▶ _What you need to do_
Gather all lines with "baseline" from the records.

○ ○ ○

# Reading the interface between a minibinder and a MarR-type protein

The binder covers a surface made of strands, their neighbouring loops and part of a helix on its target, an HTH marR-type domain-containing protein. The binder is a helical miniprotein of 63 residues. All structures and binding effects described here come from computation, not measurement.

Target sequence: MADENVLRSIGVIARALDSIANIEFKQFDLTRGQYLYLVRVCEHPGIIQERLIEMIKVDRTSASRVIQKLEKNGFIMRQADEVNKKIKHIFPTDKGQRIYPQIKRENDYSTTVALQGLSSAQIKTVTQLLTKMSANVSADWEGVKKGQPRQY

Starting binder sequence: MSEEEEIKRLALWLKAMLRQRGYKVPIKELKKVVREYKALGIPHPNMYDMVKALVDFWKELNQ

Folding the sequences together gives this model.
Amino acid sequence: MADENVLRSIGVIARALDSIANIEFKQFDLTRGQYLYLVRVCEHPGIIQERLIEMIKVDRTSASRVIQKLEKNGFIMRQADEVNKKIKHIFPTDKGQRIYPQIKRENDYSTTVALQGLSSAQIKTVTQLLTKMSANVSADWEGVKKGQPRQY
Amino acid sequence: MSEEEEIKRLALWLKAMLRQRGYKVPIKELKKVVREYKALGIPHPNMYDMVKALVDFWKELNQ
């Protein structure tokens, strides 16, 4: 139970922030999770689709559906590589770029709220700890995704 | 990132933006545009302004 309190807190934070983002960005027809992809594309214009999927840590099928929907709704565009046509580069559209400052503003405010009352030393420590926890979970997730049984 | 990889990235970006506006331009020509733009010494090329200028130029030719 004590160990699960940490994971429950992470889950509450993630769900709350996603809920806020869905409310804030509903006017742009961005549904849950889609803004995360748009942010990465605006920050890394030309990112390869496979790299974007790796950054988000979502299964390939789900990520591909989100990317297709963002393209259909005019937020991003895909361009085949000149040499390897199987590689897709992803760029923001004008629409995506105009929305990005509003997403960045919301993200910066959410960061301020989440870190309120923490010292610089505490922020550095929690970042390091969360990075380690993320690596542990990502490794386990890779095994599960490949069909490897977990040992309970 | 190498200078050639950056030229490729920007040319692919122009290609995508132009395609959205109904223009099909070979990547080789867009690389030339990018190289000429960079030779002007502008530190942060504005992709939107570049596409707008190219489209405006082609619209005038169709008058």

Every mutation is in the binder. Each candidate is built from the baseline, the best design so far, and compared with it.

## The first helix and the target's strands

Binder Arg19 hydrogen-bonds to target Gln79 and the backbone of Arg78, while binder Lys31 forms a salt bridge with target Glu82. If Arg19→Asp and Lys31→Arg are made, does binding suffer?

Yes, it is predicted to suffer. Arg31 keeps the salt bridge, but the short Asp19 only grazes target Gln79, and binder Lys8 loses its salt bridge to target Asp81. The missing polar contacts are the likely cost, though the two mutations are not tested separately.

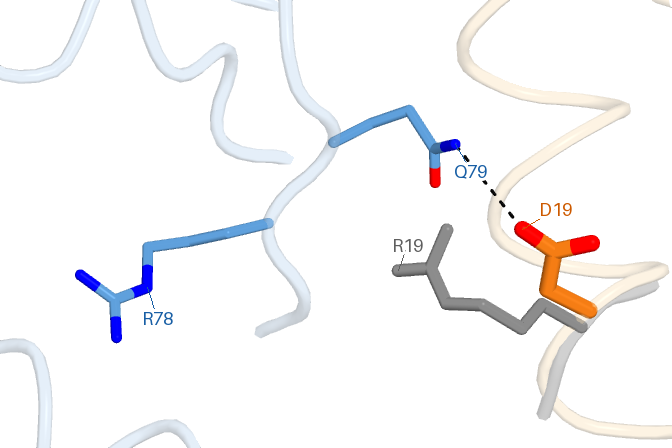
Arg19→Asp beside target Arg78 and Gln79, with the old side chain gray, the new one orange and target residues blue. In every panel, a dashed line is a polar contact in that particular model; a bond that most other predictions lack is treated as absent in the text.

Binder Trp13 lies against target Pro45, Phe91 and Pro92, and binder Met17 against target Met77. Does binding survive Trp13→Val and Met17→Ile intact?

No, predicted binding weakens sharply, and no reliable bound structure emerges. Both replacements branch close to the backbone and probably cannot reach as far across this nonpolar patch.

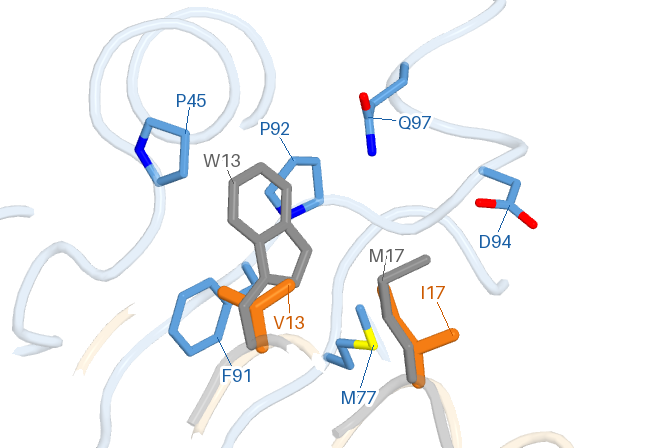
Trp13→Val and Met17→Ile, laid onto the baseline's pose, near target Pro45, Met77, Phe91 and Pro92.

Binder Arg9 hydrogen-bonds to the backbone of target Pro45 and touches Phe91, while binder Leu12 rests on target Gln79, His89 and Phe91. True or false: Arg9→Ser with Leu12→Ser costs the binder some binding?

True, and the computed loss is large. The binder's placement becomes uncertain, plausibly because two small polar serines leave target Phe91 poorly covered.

○ ○ ○

▶ _Solution to the problem_
Every mutation is in the binder. Each candidate is built from the baseline, the best design so far, and compared with it.
Trp13→Val and Met17→Ile, laid onto the baseline's pose, near target Pro45, Met77, Phe91 and Pro92.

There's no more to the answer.